Did you know that in certain departments in France, water does not flow into the tap every day? This has been the case in Guadeloupe for several years, where residents suffer from untimely and recurring cuts or problems with the quality of the water distributed.

To denounce this lack of running water, Samora Curier, a Guadeloupean in his thirties, has been working for several months on the development of a video game, called “Water Rescue”. “I wanted to find a different way to approach this subject,” he explains. Known on social networks under the pseudonym Mwakasthe hopes through this to raise awareness among the general public, but also to make it an educational tool.

A constantly unstable network

“Water Rescue” is a puzzle game, that is to say a puzzle. The player embodies the character of Toupit’, a young Guadeloupean commissioned by the spirit of water, Manman Dlo, to repair the running water network and thus reconnect the population. So, at the first level of the game, the gamer must connect houses to water towers.
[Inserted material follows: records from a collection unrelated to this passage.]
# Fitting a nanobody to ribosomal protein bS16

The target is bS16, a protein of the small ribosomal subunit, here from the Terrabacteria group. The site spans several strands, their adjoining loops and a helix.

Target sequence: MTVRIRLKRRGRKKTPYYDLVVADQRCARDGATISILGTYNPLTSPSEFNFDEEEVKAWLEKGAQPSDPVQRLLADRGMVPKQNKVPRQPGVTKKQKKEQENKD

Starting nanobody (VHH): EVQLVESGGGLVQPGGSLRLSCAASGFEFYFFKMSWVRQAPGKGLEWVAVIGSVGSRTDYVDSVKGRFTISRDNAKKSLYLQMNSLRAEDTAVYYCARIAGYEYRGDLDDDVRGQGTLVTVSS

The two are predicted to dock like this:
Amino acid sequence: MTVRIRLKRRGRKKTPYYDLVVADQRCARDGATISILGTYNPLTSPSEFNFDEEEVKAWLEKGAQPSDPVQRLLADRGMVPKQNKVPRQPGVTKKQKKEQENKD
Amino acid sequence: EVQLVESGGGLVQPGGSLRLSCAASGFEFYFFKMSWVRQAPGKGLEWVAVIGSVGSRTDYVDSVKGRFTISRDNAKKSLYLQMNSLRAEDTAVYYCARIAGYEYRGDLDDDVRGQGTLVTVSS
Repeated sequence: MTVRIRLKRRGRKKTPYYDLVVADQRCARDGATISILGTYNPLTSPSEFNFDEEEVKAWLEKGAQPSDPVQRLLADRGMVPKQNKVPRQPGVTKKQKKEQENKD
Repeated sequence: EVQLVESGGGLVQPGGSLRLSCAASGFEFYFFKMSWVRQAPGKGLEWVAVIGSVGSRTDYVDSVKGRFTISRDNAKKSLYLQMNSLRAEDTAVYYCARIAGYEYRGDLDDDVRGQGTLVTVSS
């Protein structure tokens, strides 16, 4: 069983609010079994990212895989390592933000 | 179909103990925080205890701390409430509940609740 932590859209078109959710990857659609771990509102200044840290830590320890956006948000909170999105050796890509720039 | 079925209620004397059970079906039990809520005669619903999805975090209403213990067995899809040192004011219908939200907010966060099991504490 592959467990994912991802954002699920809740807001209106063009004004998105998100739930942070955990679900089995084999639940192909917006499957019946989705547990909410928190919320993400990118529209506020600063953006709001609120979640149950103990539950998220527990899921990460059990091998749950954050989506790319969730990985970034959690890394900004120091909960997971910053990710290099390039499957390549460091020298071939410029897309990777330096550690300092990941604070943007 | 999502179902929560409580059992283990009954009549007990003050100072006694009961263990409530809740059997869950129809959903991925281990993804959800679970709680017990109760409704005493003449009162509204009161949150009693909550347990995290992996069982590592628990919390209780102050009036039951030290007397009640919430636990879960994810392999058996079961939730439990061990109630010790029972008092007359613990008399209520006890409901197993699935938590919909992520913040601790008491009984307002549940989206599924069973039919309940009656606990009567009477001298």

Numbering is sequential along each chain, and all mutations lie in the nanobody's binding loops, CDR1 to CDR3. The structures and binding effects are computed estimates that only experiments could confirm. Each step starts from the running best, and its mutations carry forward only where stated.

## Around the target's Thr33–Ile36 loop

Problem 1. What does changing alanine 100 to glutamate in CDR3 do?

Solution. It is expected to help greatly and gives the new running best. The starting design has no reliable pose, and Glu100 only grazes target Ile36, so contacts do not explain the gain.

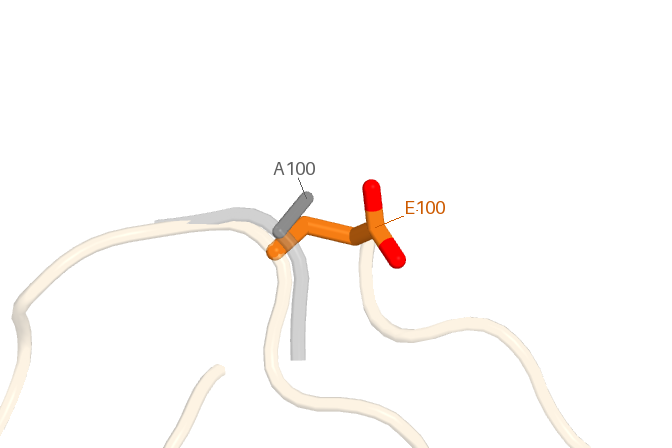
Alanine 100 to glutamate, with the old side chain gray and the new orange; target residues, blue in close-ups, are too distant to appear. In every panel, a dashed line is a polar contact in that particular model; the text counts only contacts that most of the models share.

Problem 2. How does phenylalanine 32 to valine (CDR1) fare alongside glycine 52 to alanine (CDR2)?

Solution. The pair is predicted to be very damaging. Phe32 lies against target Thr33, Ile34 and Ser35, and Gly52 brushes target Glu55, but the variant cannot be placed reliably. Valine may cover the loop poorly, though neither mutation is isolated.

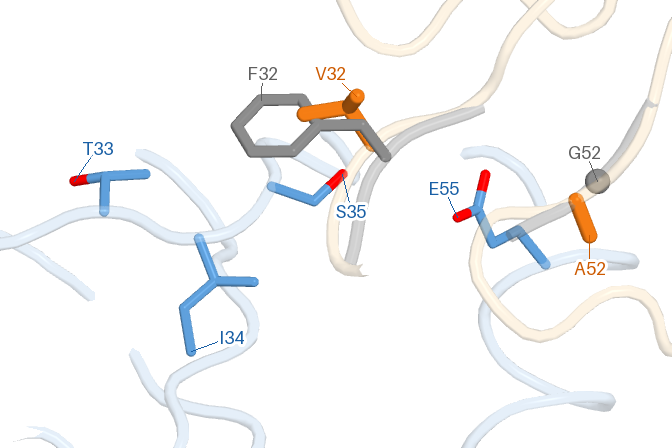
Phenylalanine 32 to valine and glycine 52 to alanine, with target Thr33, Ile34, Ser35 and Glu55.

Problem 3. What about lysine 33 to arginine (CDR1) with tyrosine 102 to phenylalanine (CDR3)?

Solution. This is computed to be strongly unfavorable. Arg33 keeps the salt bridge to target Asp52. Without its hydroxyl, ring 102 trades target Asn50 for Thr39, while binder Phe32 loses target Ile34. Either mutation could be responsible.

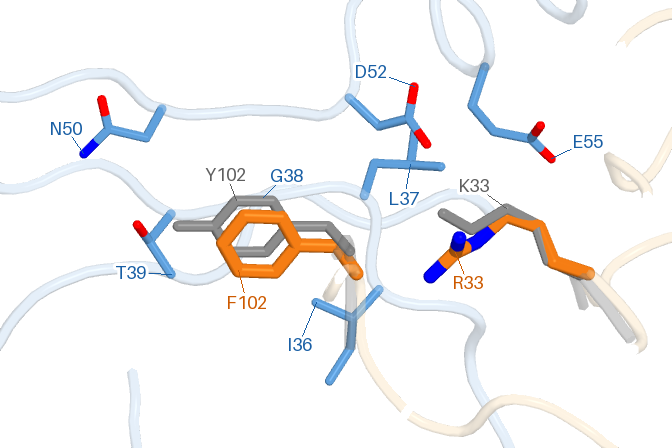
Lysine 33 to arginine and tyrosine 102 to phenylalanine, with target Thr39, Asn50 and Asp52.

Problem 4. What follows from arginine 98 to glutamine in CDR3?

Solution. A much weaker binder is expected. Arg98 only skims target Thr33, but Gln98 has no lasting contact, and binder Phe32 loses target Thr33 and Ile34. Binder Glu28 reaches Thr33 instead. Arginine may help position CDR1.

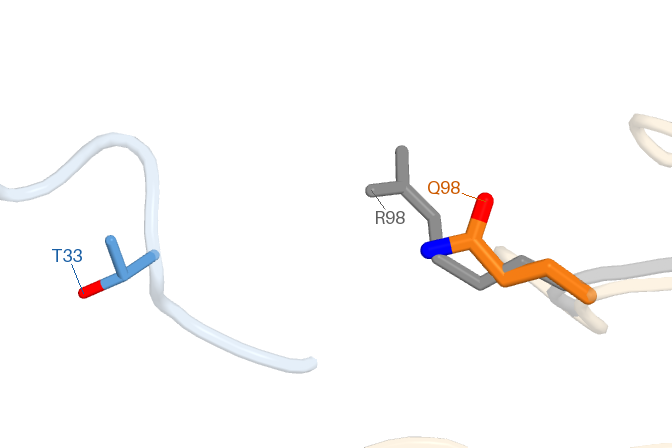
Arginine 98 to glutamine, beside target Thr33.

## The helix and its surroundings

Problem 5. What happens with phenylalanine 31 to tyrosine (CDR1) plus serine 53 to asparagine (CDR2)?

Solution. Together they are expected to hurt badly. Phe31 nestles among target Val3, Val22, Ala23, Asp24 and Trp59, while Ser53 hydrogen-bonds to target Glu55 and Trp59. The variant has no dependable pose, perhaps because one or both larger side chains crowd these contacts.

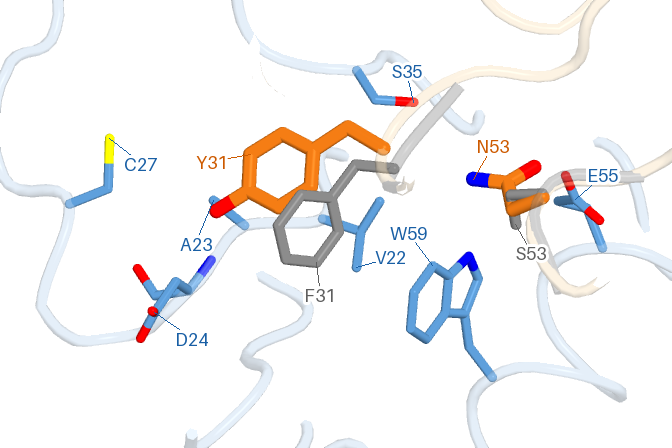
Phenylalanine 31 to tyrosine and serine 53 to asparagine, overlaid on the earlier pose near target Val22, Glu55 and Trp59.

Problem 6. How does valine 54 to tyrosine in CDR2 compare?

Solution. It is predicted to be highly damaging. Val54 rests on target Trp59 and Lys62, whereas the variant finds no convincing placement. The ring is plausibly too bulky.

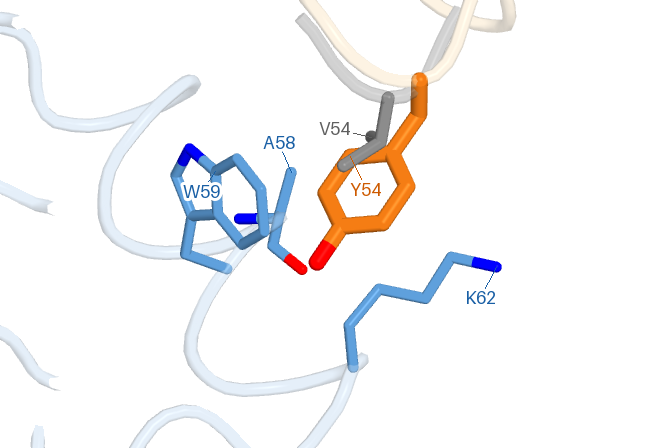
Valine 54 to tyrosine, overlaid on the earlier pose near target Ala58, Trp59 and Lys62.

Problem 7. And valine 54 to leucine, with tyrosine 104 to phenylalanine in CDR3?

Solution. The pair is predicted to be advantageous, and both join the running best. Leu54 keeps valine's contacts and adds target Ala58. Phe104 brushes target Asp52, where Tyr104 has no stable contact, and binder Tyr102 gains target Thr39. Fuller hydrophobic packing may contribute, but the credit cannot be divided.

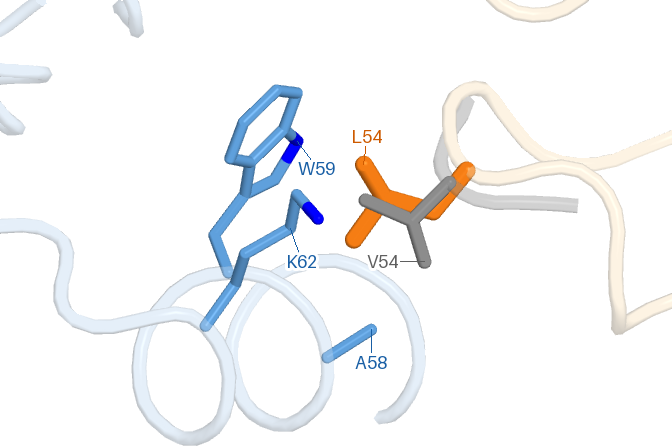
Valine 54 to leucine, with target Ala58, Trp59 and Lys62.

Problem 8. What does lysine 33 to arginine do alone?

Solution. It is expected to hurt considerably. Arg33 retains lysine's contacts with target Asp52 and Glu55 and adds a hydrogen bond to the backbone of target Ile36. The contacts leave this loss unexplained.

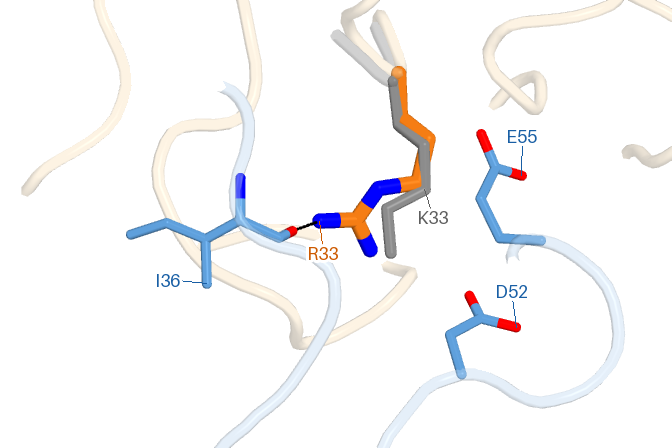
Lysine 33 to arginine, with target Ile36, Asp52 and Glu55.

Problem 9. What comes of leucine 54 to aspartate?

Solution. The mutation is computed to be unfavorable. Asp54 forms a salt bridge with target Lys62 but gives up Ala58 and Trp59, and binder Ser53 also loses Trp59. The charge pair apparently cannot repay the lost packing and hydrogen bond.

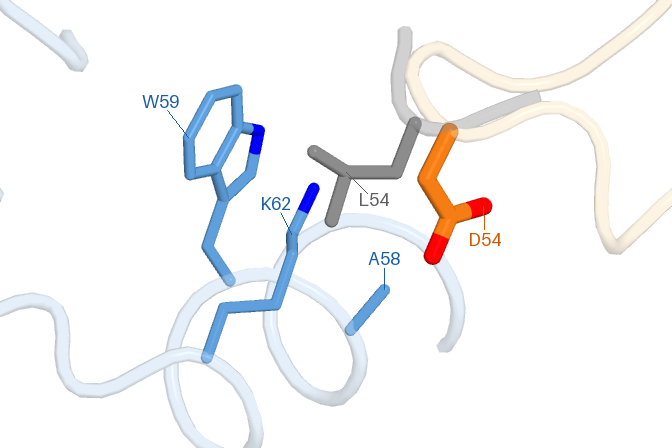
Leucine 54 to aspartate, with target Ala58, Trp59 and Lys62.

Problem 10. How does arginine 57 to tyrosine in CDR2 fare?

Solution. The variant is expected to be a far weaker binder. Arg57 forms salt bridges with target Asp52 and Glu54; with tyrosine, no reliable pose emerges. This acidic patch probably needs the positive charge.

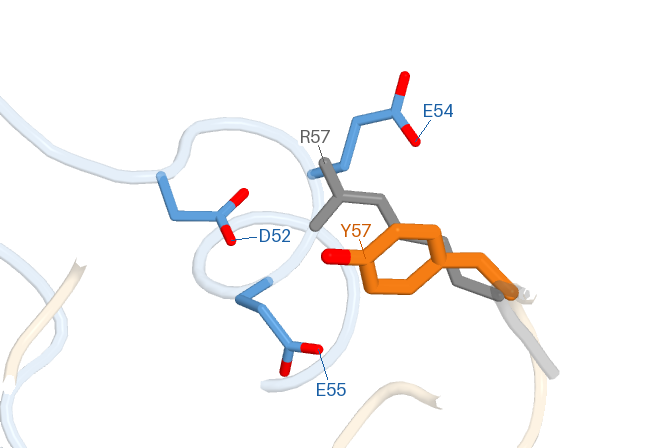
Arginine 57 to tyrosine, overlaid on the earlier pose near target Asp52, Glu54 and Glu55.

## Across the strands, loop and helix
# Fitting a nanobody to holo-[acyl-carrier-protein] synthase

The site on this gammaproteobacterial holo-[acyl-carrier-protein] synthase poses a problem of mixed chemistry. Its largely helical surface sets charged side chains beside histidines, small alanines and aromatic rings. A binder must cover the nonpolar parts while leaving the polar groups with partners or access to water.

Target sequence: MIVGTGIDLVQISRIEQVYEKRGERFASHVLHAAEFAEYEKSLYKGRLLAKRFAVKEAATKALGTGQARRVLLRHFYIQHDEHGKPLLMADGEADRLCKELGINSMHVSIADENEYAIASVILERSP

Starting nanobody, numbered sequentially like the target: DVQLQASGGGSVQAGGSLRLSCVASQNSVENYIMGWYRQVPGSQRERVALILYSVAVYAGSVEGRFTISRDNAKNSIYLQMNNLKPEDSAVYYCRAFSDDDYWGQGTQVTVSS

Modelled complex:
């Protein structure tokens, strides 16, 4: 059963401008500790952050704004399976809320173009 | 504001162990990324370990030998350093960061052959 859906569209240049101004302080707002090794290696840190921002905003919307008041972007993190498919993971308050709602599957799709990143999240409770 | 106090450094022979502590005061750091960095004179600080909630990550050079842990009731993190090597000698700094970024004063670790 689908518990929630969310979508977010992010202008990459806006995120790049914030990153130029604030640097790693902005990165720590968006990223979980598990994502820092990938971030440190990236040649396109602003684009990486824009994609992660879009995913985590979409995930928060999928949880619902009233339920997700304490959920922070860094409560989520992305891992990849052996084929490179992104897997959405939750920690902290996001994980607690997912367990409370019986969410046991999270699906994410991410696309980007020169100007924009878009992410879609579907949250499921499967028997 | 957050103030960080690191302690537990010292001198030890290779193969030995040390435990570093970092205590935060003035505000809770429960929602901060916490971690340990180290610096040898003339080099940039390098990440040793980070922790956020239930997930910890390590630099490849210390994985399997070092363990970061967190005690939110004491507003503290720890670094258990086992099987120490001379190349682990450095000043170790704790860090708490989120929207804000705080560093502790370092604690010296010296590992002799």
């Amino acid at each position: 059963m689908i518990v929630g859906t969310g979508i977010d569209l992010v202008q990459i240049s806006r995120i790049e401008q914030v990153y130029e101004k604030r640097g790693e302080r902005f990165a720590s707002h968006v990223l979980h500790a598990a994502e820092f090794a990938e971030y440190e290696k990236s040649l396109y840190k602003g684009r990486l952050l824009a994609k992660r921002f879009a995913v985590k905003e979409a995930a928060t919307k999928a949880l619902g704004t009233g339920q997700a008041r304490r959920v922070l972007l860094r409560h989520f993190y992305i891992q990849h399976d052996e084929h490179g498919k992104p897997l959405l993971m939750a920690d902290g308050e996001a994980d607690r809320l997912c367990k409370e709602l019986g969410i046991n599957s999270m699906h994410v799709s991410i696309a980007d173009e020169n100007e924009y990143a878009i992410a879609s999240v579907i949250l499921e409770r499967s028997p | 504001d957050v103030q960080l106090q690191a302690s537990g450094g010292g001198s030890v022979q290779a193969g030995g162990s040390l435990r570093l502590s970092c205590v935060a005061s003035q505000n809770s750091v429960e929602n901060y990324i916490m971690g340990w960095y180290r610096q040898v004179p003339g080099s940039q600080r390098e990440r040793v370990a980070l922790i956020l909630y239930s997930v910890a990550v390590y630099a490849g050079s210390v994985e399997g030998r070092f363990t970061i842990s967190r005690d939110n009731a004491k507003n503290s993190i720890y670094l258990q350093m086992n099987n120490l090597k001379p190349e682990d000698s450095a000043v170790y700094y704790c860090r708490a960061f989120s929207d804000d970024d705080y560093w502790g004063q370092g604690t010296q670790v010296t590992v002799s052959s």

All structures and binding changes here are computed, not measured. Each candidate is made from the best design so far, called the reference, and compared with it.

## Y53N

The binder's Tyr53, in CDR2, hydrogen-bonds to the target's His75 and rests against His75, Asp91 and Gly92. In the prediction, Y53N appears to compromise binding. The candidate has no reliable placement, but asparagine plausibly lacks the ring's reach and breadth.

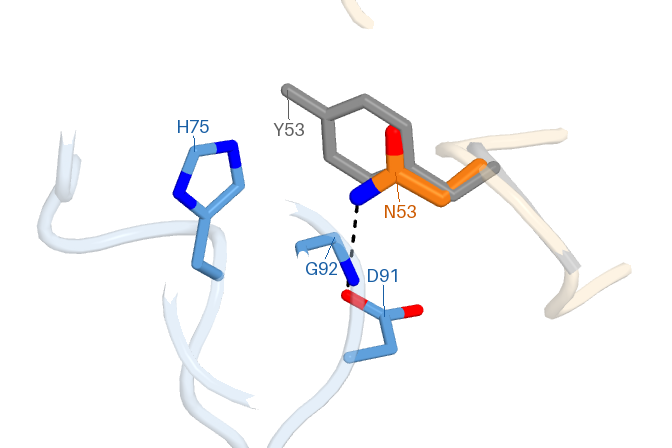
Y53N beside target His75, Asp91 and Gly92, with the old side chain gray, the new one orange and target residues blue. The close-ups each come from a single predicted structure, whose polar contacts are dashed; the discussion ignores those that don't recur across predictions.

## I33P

In the following levels, Samora and her team have surprises in store for you. For example, you will have to defeat monsters made of chlordecone – a pesticide used at the end of the 20th century in the banana plantations of Martinique and Guadeloupe, which poisoned a large part of the population – sent by the villain of the game, General Dézò͘d to attack the network. A way of illustrating one of “the realities of home”, explains Samora. “As it is an obsolete network, to which we put small bandages, we always need to repair a leak. There is a sempiternal side. We wanted to show that the network is never stable,” he adds.

A release planned for 2024

The video game will be released in 2024. To finance the project, the team launched on September 1 a crowdfunding campaign on the Ulule platform, which ends on October 6. They have so far raised more than 10,000 euros.

Guadeloupe is not the only French department to lack water. In Mayotte, a water crisis has persisted for several weeks amid drought and dysfunction in infrastructure management.